Task item: Reproduce word for word, from the entries below, the line with "Q: What about", the line with "A: The pair", and every line between them, and nothing more.

Material provided:
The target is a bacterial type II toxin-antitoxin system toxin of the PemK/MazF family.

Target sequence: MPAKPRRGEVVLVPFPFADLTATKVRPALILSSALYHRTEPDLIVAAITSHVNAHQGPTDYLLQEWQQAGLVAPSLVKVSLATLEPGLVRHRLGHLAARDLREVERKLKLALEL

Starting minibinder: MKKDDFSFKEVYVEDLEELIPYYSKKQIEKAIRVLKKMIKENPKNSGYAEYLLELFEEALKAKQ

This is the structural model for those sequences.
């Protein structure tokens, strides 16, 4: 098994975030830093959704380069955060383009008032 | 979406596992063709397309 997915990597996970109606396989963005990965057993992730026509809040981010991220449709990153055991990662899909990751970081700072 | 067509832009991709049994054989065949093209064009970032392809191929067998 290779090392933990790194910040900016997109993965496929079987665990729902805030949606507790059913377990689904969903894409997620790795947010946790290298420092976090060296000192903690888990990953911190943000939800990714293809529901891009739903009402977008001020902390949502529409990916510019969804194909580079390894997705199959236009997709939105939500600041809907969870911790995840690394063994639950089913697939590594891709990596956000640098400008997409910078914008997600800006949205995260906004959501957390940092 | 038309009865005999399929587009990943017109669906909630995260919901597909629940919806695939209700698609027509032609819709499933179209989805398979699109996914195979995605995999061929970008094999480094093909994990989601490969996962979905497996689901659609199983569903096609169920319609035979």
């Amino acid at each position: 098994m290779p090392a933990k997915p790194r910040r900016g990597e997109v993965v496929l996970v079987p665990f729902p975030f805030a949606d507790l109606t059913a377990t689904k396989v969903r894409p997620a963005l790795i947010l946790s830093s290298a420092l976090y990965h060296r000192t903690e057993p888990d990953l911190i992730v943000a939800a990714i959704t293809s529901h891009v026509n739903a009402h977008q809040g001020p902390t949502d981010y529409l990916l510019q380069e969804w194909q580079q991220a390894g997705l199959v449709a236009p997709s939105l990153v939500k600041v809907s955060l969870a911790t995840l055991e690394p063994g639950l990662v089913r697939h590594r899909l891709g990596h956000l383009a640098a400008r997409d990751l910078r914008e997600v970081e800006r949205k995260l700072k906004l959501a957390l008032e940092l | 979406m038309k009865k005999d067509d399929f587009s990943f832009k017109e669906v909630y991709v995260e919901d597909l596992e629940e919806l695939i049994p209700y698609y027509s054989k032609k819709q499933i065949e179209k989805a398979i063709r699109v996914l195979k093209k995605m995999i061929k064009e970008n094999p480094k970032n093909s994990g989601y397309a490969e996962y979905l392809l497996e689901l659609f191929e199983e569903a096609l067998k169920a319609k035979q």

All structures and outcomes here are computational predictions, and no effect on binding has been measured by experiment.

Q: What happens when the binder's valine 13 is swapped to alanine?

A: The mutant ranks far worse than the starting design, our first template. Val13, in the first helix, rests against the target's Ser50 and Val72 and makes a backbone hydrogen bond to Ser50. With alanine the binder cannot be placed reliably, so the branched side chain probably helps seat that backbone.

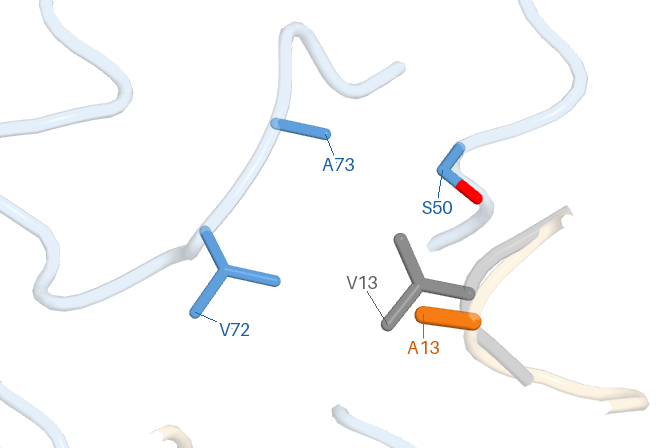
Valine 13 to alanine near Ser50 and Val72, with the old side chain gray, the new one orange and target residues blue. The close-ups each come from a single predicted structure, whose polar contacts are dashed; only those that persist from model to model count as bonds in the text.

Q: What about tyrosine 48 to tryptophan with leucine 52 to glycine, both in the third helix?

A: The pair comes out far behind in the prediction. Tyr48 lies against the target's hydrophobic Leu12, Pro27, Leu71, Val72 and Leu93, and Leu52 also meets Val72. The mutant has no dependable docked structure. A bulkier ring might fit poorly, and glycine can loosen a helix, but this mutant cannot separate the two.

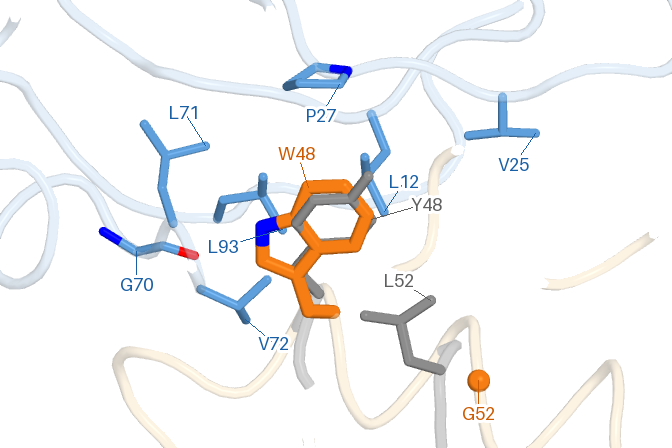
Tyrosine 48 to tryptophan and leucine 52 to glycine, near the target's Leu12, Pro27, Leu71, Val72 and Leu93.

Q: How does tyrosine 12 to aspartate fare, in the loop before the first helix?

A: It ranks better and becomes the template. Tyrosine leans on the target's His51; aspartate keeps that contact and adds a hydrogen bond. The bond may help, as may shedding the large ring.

Response to this task:
Q: What about tyrosine 48 to tryptophan with leucine 52 to glycine, both in the third helix?

A: The pair comes out far behind in the prediction. Tyr48 lies against the target's hydrophobic Leu12, Pro27, Leu71, Val72 and Leu93, and Leu52 also meets Val72. The mutant has no dependable docked structure. A bulkier ring might fit poorly, and glycine can loosen a helix, but this mutant cannot separate the two.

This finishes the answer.